*Assignment:*
Beginning with the line that has "F14I + F17N near" and ending with the line that has "## Helix 1 along the hydrophobic surface", retype the entries below exactly, except for the pictures.

Supplied material START

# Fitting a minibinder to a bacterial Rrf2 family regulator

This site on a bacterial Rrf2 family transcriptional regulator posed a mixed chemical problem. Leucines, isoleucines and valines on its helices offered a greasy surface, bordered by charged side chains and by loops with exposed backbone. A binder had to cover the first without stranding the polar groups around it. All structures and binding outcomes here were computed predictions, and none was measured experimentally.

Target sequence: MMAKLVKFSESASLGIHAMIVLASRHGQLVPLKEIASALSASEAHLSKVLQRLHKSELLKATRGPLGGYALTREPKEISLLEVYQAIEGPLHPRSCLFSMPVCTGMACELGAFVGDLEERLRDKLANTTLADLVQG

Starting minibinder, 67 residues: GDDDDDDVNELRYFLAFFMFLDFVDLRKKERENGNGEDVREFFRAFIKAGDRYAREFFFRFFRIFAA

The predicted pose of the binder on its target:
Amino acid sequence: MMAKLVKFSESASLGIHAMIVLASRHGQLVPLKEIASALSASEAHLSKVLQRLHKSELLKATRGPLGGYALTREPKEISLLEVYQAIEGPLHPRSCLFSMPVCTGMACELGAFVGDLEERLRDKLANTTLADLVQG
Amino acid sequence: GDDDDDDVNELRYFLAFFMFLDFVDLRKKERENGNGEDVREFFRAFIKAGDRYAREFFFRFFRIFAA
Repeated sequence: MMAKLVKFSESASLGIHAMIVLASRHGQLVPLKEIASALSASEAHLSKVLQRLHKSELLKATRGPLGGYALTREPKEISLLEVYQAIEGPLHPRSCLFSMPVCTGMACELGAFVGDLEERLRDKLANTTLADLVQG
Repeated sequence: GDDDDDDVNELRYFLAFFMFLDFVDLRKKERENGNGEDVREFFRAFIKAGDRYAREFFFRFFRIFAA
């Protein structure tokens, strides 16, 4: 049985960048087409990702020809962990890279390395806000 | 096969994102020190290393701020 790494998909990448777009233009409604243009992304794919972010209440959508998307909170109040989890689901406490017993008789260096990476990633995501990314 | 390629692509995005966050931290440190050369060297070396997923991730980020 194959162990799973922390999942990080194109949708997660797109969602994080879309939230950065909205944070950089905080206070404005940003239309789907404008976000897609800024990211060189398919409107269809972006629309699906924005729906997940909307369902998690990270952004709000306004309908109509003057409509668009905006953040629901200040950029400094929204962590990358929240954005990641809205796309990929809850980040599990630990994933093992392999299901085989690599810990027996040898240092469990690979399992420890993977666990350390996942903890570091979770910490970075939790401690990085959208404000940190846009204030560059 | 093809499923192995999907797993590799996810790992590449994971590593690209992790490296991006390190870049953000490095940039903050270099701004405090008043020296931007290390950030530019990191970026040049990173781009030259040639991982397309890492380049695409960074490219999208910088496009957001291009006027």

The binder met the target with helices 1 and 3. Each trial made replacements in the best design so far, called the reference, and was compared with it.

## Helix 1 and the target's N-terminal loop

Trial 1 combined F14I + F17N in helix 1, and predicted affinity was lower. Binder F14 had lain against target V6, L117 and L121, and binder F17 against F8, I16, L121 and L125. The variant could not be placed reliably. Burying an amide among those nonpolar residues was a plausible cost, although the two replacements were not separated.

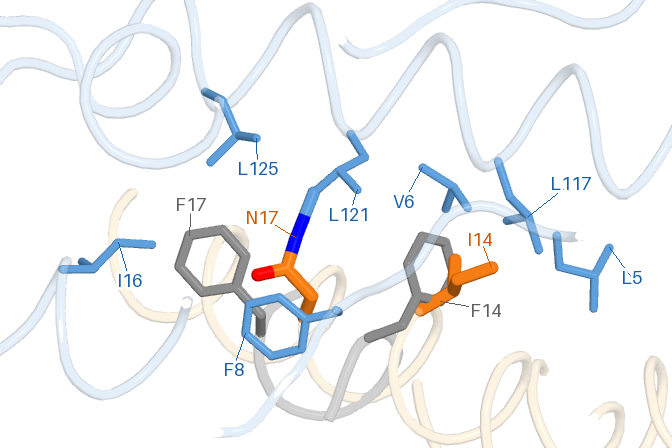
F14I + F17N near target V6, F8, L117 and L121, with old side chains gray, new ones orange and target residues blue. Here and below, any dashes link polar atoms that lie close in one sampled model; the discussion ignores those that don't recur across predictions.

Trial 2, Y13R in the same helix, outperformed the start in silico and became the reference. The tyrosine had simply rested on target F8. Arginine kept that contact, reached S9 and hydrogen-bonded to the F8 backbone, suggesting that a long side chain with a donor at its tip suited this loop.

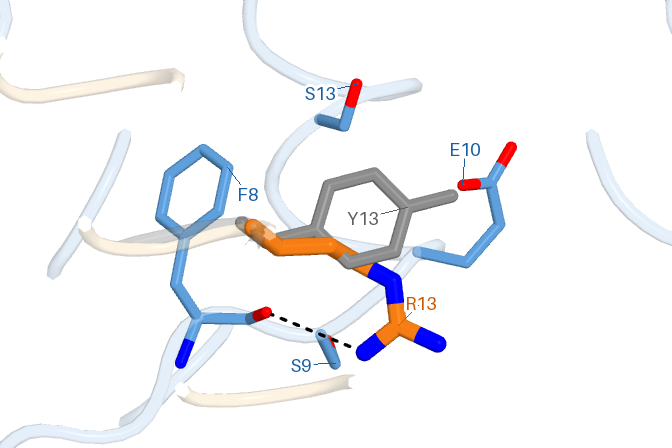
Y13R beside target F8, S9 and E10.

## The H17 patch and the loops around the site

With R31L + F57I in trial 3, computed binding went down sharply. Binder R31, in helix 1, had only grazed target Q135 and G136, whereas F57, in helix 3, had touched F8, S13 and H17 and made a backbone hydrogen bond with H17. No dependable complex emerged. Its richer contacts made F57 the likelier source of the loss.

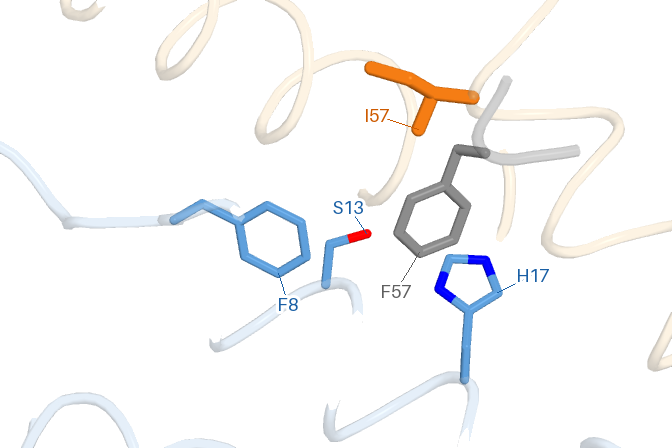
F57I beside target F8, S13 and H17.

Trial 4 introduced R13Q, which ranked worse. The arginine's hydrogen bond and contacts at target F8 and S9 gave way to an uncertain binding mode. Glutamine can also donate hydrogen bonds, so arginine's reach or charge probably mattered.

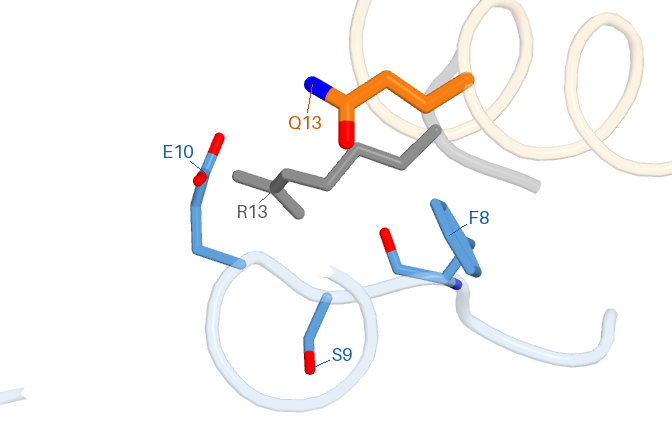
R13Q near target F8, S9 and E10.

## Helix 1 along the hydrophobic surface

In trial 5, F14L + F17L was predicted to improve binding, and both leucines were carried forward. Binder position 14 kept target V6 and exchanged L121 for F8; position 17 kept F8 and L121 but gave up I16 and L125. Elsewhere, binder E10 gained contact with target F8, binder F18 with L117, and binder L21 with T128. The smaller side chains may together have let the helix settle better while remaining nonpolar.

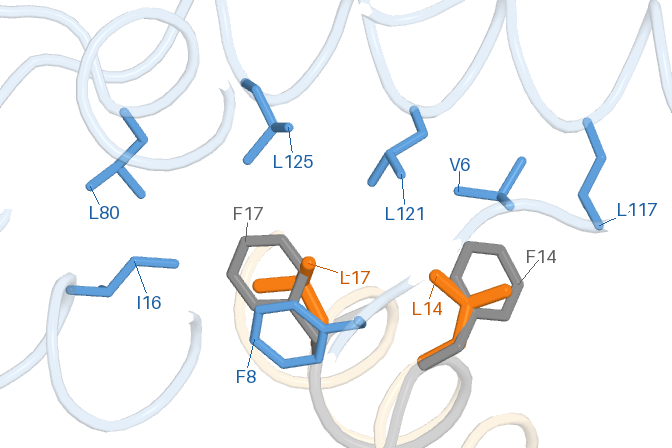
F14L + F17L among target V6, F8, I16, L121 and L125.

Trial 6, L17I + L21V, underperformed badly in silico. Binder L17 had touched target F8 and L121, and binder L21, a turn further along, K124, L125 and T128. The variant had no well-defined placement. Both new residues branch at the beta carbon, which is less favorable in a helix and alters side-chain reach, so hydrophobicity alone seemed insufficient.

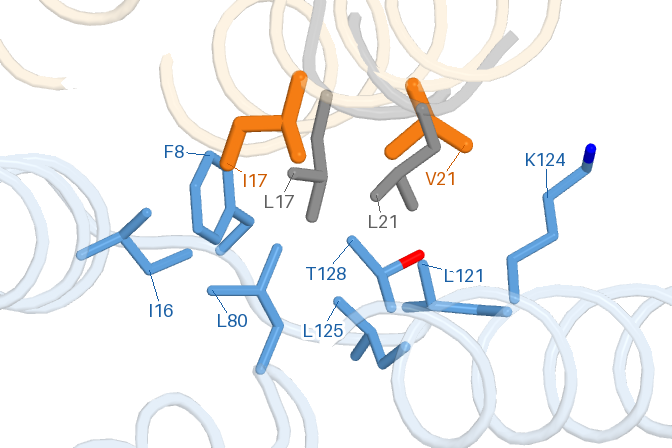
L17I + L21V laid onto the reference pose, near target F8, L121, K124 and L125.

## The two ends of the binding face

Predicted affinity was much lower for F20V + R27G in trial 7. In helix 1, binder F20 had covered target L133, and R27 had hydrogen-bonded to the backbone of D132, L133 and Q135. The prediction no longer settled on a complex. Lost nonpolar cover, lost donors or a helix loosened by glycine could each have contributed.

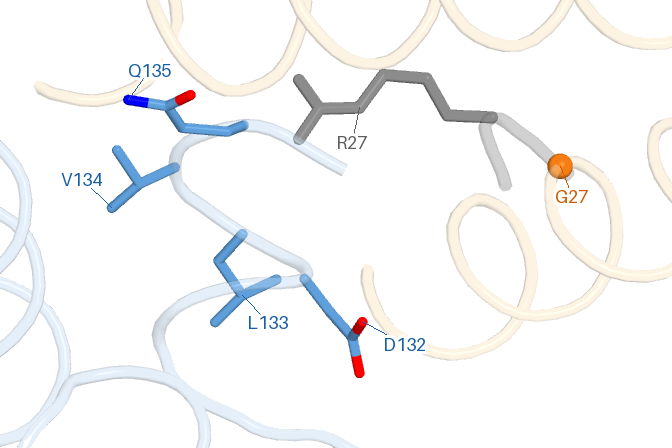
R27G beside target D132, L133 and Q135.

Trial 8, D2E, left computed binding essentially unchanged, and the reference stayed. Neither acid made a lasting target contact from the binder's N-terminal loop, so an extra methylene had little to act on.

Supplied material END

*Exercise output:*
F14I + F17N near target V6, F8, L117 and L121, with old side chains gray, new ones orange and target residues blue. Here and below, any dashes link polar atoms that lie close in one sampled model; the discussion ignores those that don't recur across predictions.

Trial 2, Y13R in the same helix, outperformed the start in silico and became the reference. The tyrosine had simply rested on target F8. Arginine kept that contact, reached S9 and hydrogen-bonded to the F8 backbone, suggesting that a long side chain with a donor at its tip suited this loop.

Y13R beside target F8, S9 and E10.

## The H17 patch and the loops around the site

With R31L + F57I in trial 3, computed binding went down sharply. Binder R31, in helix 1, had only grazed target Q135 and G136, whereas F57, in helix 3, had touched F8, S13 and H17 and made a backbone hydrogen bond with H17. No dependable complex emerged. Its richer contacts made F57 the likelier source of the loss.

F57I beside target F8, S13 and H17.

Trial 4 introduced R13Q, which ranked worse. The arginine's hydrogen bond and contacts at target F8 and S9 gave way to an uncertain binding mode. Glutamine can also donate hydrogen bonds, so arginine's reach or charge probably mattered.

R13Q near target F8, S9 and E10.

## Helix 1 along the hydrophobic surface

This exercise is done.